Книгоедство - Александр Етоев
Шрифт:
Интервал:
Закладка:
Во времена моего детства во всех витринах всех букинистических магазинов тогдашнего Ленинграда лежали покрытые пылью зеленые томики Чарльза Диккенса. Не дореволюционного, сойкинского, а советского, начала 60-х, выходившего в 30-ти томах. Тома Диккенса в начале 70-х уценивались до 10 копеек, и весь комплект продавался за 3 тогдашних рубля. Поэтому для меня Диккенс всегда ассоциировался со скукой, витринной пылью, литературой какого-то позавчерашнего дня. Переворот в моем отношении к Диккенсу произошел уже в 80-е годы, когда моя будущая жена всучила мне в руки «Дэвида Копперфильда» и сказала буквально следующее: «Если не прочитаешь, хер когда на мне женишься!». Я был вынужден взяться за этот многостраничный том. Результатом стали покупка вышеупомянутого зеленого многотомника и далее запойное чтение всех вошедших туда романов. Поэтому, говоря о Диккенсе, я говорю про него пристрастно.

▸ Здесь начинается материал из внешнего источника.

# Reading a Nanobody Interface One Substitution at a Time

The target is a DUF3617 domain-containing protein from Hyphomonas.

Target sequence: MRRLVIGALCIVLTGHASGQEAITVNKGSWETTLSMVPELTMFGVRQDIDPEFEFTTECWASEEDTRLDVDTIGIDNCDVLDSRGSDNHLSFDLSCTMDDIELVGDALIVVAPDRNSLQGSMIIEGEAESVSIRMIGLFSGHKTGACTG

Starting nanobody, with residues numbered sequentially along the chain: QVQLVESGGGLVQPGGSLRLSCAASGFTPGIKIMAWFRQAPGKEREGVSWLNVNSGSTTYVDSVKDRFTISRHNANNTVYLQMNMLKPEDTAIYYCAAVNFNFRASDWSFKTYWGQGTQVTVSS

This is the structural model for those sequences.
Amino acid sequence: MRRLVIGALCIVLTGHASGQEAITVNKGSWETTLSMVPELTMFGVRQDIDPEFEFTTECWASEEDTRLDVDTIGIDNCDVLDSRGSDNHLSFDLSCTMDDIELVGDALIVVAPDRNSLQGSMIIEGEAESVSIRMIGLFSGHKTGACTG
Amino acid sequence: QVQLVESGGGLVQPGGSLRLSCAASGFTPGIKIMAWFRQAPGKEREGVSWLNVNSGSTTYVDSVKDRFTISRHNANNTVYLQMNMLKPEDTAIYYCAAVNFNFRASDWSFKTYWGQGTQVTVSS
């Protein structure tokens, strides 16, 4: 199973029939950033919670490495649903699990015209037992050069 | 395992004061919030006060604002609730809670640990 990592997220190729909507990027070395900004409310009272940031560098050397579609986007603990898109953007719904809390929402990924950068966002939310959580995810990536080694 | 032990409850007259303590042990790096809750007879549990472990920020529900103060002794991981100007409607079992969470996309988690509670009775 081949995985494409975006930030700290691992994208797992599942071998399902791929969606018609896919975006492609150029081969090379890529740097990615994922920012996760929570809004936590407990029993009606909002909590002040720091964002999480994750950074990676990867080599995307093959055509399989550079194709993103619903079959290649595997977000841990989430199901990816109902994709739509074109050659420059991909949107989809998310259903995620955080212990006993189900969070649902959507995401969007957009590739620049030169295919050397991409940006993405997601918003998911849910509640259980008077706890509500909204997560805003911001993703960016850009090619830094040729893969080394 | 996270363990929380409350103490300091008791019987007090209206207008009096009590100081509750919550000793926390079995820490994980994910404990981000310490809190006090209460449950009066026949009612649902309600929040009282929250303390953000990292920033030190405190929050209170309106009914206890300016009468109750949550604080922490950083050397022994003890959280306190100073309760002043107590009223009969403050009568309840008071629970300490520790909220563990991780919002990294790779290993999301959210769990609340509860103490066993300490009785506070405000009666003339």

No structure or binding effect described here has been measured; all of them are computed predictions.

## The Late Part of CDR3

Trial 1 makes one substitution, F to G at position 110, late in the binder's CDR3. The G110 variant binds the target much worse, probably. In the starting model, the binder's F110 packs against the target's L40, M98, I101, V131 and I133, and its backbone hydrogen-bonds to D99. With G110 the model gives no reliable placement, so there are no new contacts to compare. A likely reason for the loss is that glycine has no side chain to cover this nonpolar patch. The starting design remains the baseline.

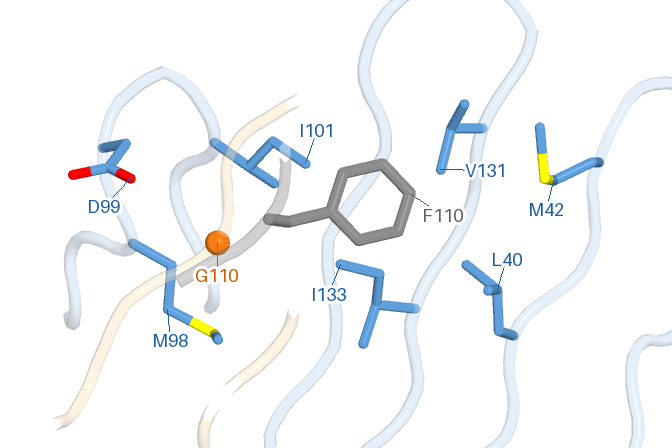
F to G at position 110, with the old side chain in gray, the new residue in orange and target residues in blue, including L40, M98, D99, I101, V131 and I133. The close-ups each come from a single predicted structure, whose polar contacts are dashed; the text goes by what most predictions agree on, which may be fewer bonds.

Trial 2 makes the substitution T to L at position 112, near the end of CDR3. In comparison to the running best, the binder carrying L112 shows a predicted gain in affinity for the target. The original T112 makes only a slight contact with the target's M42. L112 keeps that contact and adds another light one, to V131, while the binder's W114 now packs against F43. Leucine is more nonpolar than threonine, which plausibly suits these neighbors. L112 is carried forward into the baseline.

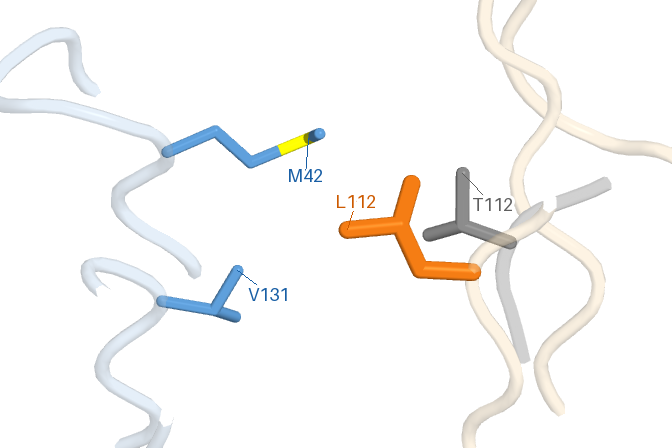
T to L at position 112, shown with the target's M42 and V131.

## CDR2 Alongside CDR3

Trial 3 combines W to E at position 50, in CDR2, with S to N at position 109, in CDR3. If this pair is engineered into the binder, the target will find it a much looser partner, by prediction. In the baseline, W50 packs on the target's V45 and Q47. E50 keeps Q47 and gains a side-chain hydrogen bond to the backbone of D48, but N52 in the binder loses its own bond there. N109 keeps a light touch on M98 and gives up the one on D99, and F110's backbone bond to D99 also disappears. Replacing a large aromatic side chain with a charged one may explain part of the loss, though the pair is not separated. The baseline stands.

У Диккенса хорошо практически все. И сентиментальные слезы его рождественских повестей, и гротескные фигуры злодеев, и фантастические описания существующих и несуществующих городов, и благородные поступки героев, и хэппи-энды его ранних романов.

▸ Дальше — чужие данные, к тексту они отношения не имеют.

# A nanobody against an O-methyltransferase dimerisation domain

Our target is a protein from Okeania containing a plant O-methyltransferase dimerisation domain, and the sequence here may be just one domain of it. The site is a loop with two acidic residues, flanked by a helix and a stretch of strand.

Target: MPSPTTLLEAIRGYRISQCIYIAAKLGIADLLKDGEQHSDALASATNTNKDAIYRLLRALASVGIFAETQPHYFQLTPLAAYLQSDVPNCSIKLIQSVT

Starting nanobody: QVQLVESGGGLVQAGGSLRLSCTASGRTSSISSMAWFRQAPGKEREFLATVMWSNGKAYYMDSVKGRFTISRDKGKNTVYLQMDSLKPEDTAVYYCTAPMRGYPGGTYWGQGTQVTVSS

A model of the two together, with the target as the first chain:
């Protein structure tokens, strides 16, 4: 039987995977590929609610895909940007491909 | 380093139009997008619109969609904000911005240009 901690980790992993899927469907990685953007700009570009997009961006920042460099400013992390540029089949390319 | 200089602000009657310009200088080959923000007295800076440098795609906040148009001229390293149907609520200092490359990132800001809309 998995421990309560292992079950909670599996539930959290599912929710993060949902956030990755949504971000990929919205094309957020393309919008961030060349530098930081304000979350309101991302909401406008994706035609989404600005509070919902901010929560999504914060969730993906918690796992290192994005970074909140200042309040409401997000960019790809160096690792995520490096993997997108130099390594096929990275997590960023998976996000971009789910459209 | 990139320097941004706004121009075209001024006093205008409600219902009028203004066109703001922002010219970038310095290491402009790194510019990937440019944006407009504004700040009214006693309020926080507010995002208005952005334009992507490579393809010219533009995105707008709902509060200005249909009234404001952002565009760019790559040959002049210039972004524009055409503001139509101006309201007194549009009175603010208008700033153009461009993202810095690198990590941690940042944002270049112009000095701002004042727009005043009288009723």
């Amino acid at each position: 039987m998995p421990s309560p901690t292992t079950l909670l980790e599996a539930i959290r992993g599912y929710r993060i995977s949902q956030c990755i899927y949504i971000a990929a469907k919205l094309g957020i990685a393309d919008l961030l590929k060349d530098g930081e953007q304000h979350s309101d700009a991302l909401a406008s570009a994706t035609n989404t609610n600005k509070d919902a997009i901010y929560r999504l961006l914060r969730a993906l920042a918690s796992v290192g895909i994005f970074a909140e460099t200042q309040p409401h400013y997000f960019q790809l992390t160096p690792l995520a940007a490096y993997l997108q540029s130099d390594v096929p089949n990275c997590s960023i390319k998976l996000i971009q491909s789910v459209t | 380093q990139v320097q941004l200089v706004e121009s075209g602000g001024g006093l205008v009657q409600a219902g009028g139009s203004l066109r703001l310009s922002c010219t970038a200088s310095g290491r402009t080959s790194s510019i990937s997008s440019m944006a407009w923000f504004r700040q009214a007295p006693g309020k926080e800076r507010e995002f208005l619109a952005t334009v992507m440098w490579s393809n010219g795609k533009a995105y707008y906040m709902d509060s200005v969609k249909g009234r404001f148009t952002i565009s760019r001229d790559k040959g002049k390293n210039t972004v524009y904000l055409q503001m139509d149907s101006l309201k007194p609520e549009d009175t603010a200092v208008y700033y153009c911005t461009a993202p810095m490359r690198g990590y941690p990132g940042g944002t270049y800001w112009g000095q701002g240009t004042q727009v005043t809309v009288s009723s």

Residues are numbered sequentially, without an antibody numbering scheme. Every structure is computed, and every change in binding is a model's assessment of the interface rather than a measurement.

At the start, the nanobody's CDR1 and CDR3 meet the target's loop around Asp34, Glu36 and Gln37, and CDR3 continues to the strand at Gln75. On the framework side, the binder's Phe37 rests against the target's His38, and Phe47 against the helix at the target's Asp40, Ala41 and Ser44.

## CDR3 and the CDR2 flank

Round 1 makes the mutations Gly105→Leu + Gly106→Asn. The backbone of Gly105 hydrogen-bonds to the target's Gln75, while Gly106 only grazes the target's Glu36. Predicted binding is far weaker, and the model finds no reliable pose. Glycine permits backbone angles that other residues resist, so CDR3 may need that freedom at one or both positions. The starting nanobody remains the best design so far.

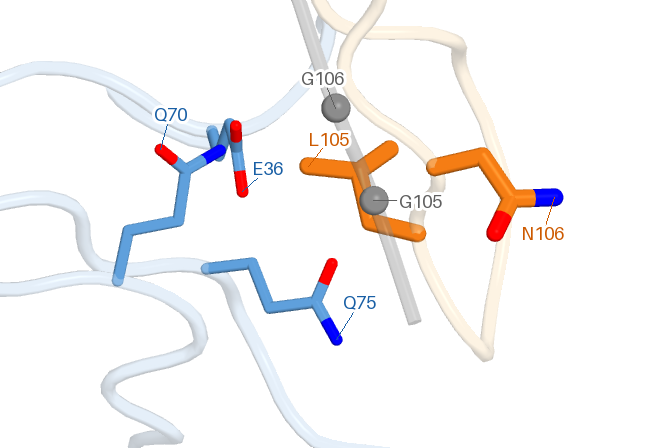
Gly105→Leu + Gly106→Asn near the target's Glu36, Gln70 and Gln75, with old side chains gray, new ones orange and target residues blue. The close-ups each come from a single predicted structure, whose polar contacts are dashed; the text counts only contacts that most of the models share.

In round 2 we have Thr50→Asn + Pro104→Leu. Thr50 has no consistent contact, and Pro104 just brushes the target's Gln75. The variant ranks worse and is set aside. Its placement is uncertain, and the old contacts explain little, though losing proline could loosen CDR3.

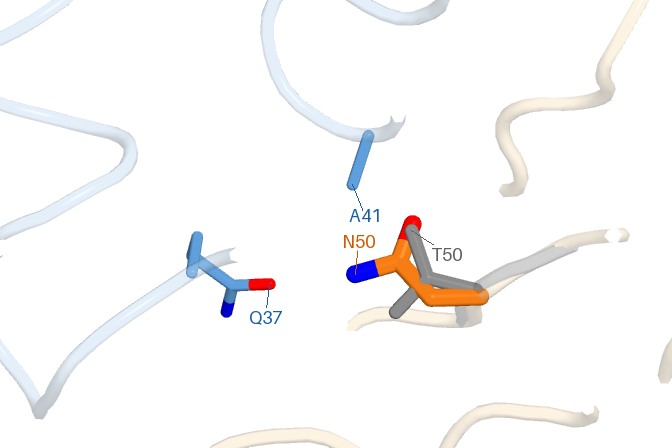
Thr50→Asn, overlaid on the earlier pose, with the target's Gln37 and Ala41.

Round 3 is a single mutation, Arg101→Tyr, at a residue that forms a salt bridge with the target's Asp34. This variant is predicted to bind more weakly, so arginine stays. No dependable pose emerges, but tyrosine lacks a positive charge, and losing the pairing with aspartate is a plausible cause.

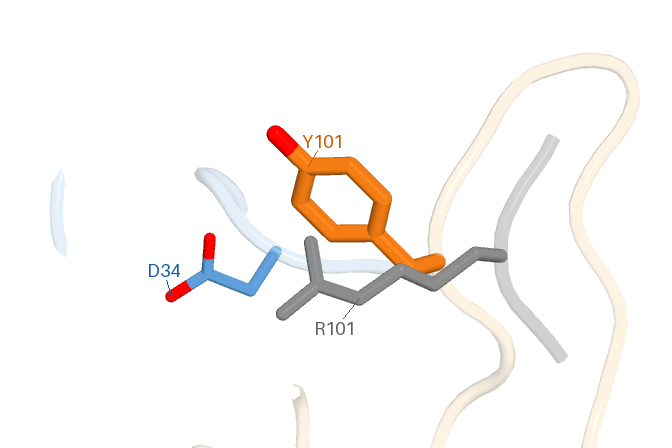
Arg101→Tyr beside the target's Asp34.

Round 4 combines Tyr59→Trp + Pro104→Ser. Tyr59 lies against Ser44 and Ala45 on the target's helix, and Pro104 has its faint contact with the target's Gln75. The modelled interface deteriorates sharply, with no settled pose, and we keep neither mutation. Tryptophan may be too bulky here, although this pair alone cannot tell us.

Не помню точно, но, кажется, это фраза из Иосифа Бродского – о человечестве, которое деградирует исключительно потому, что не читает романов Диккенса. В этой мысли поэта-лауреата – суть такого общечеловеческого явления, как творчество писателя Диккенса. Дело в том, что его книги не просто книги. Как те капли из песенки Окуджавы, которые всех лекарств полезней, его книги помогают практически избавиться от недугов сердца. И от главной болезни – черствости, самой заразительной и опасной.
Садясь писать, я думал обойтись несколькими цитатами из книги Гильберта Честертона, сказавшем лучшие слова об английском классике, и на том успокоиться. В книжке Честертона, действительно, что ни страница, то ода моему любимому автору. А потом я вспомнил про грустные впечатления детства и решил написать по-своему. И, может быть, у меня получилось.
«Диккенс» Г. К. ЧестертонаДействительно, кому как не Честертону было браться писать о Диккенсе. Проза первого и романы второго родственны и близки по духу. Герои Честертона и Диккенса – чудаки, искатели истины, попадающие в невероятные ситуации и выбирающиеся из них пусть потрепанными, но всегда с честью и на коне.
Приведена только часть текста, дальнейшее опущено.